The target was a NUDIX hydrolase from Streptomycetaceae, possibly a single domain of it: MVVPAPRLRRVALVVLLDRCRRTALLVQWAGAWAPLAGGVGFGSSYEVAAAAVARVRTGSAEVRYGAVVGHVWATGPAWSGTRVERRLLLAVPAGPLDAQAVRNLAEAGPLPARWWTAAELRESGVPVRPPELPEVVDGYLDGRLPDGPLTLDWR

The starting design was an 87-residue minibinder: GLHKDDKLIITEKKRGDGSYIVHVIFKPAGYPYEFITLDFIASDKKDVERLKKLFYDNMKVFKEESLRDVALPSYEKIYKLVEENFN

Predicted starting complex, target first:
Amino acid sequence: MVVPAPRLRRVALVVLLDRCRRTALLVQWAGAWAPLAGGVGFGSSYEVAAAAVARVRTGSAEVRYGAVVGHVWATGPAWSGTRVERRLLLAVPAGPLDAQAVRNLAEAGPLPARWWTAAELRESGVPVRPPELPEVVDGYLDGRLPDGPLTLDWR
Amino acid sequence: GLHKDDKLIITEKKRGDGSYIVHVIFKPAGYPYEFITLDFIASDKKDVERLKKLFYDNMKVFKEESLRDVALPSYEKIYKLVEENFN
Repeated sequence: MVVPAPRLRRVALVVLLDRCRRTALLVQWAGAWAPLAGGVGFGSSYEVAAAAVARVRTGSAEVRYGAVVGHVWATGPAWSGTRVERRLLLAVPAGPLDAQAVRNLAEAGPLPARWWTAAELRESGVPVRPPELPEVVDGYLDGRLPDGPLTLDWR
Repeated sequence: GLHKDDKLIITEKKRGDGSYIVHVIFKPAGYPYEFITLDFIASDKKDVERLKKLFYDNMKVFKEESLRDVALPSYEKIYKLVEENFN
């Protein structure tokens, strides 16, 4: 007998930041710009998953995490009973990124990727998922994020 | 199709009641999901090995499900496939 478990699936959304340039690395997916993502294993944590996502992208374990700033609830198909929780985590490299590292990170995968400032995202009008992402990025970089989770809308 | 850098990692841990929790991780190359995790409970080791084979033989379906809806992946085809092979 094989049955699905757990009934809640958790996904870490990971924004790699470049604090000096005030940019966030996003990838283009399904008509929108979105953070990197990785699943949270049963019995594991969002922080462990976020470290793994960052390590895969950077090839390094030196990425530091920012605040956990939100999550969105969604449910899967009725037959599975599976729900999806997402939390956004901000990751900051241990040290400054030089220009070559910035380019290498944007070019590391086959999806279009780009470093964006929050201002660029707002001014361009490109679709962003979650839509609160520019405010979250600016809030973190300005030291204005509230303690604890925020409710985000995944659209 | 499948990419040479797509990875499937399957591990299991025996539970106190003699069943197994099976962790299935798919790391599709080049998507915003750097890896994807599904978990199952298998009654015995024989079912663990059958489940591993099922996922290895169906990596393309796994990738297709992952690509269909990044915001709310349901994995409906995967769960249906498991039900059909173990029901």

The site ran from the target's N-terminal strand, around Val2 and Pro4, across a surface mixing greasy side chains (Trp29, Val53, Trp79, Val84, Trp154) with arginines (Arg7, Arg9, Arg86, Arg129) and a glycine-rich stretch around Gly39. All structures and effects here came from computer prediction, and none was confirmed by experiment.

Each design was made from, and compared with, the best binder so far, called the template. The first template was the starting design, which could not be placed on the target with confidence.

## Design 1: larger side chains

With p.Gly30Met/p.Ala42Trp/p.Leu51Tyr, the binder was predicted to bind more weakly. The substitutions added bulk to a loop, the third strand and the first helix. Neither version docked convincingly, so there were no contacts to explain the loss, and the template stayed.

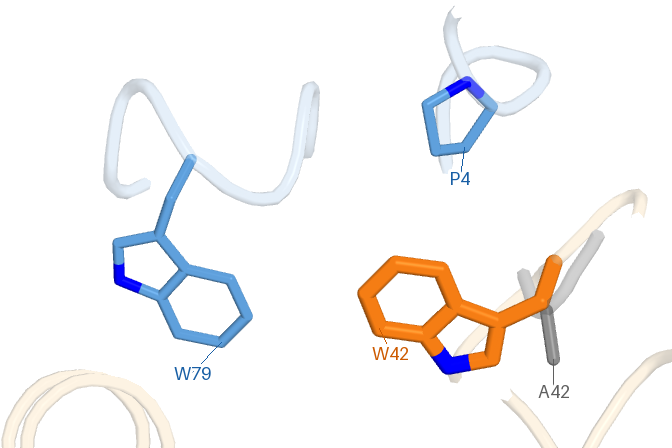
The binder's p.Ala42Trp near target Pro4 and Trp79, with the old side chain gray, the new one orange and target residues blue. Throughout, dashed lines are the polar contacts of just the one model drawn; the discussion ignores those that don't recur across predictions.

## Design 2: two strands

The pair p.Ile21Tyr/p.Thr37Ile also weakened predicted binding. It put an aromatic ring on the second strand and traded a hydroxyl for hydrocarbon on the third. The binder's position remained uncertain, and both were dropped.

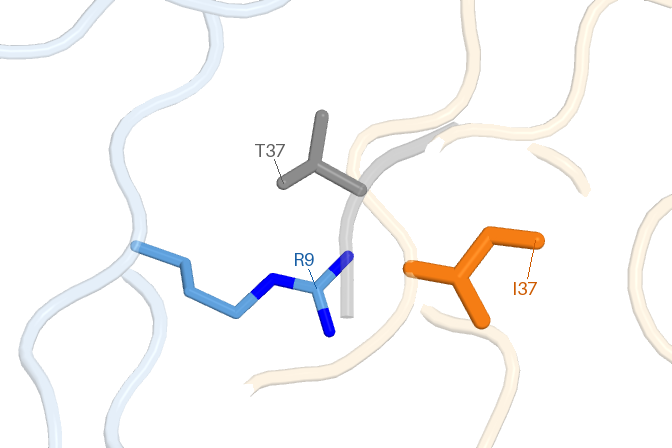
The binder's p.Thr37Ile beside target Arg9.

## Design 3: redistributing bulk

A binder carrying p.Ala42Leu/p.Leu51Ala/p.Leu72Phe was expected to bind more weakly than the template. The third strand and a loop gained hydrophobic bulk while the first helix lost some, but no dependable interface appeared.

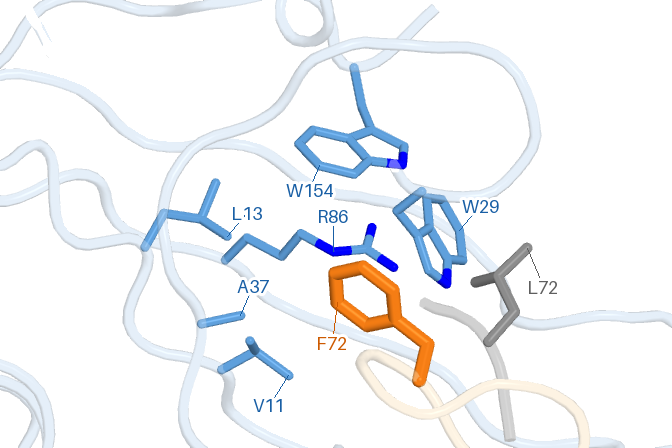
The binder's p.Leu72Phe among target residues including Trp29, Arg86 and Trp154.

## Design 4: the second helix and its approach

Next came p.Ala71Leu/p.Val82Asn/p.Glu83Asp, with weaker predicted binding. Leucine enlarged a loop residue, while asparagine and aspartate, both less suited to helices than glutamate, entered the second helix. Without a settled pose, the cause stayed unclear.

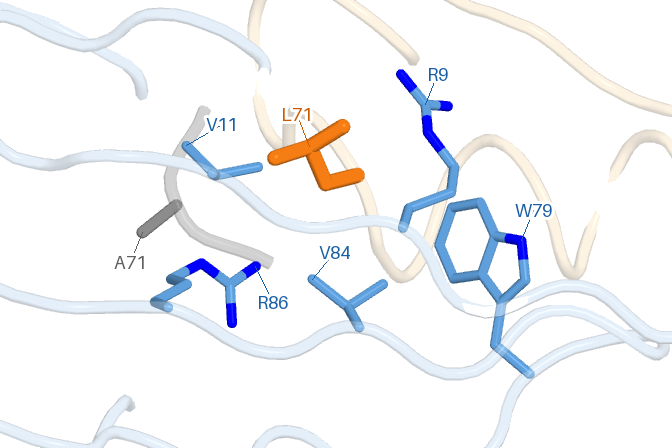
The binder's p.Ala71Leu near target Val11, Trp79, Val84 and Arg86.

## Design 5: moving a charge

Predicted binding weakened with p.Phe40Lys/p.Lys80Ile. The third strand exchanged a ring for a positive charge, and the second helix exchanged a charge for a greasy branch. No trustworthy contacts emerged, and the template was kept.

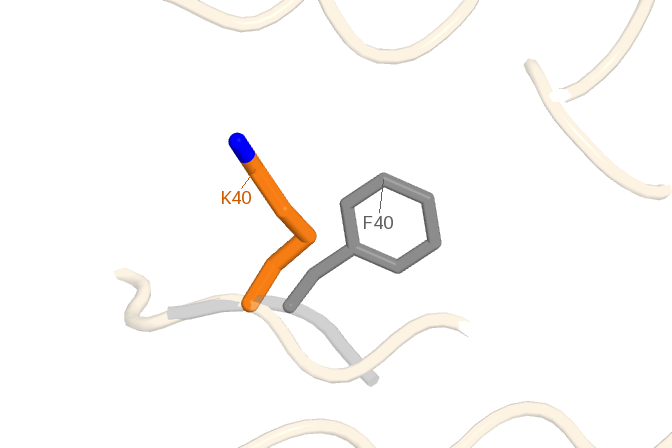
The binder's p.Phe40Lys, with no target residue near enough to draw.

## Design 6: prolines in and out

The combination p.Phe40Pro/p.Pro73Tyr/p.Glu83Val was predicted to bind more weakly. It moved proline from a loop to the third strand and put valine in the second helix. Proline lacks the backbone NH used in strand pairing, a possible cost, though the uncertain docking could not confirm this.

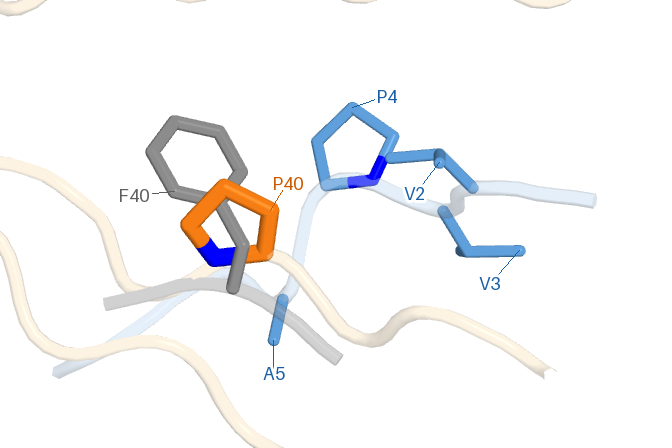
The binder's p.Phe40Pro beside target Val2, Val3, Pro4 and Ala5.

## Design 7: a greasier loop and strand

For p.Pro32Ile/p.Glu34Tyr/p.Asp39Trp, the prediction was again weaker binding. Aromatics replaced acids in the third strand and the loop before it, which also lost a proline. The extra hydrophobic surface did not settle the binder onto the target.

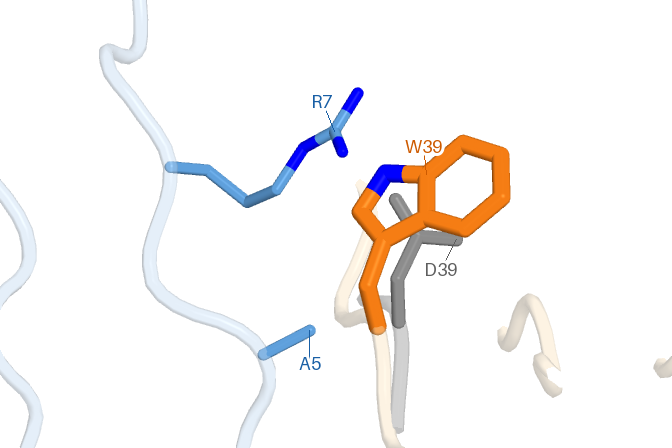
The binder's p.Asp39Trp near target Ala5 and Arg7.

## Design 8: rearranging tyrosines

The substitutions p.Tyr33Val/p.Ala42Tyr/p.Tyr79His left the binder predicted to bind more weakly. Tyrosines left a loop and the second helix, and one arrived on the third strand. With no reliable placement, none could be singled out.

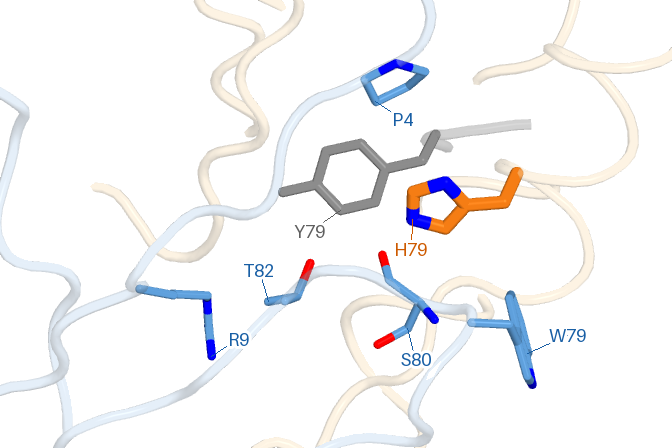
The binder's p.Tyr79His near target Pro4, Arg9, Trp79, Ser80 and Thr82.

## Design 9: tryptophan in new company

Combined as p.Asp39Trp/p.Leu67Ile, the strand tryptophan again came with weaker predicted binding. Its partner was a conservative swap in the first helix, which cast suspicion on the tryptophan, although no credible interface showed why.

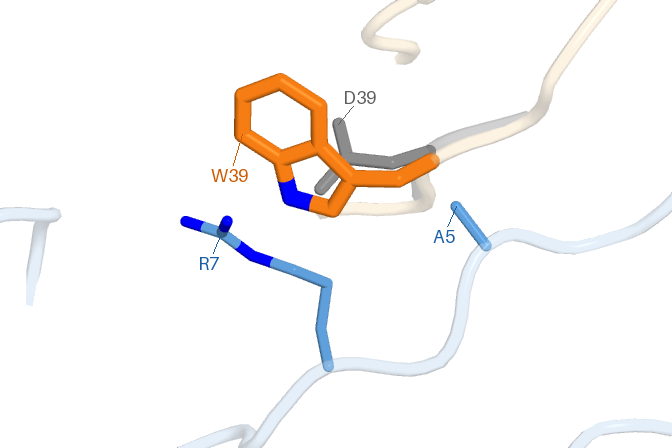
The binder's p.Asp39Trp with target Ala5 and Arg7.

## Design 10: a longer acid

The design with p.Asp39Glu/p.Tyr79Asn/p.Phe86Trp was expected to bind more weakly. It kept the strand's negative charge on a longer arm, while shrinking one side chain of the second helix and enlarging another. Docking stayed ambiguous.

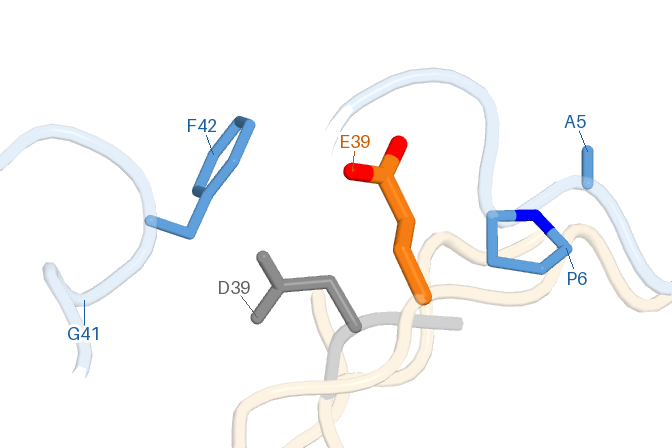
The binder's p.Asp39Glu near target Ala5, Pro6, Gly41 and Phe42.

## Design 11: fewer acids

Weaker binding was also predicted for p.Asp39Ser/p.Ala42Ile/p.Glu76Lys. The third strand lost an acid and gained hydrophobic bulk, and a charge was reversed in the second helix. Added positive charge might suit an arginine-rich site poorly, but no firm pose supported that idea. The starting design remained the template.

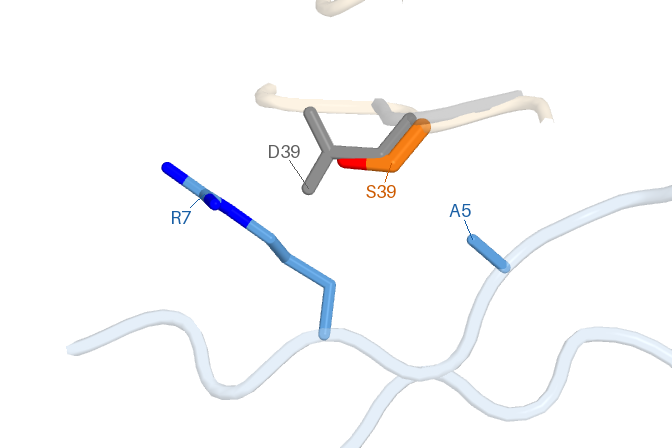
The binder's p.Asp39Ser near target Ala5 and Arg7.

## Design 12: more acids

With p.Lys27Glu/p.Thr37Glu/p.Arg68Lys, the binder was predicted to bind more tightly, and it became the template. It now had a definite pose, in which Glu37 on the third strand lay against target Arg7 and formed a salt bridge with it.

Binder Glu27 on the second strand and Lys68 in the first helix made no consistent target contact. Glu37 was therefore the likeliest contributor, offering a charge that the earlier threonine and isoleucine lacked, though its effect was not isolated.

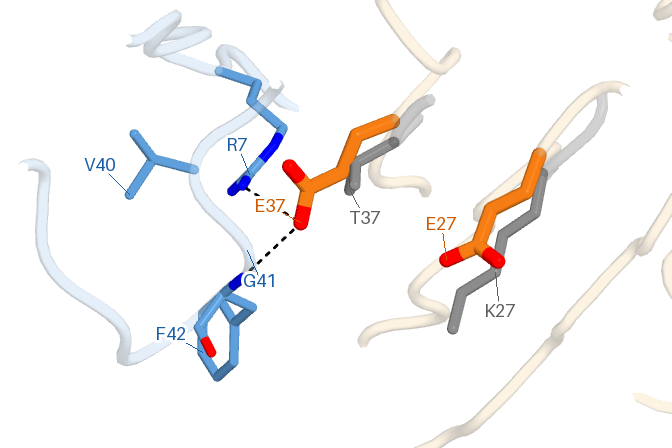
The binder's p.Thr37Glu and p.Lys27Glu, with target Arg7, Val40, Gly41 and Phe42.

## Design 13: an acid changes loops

About this exercise => Using the records above, pull out each line where the word "beside" occurs.

Your response =>
The binder's p.Thr37Ile beside target Arg9.
The binder's p.Phe40Pro beside target Val2, Val3, Pro4 and Ala5.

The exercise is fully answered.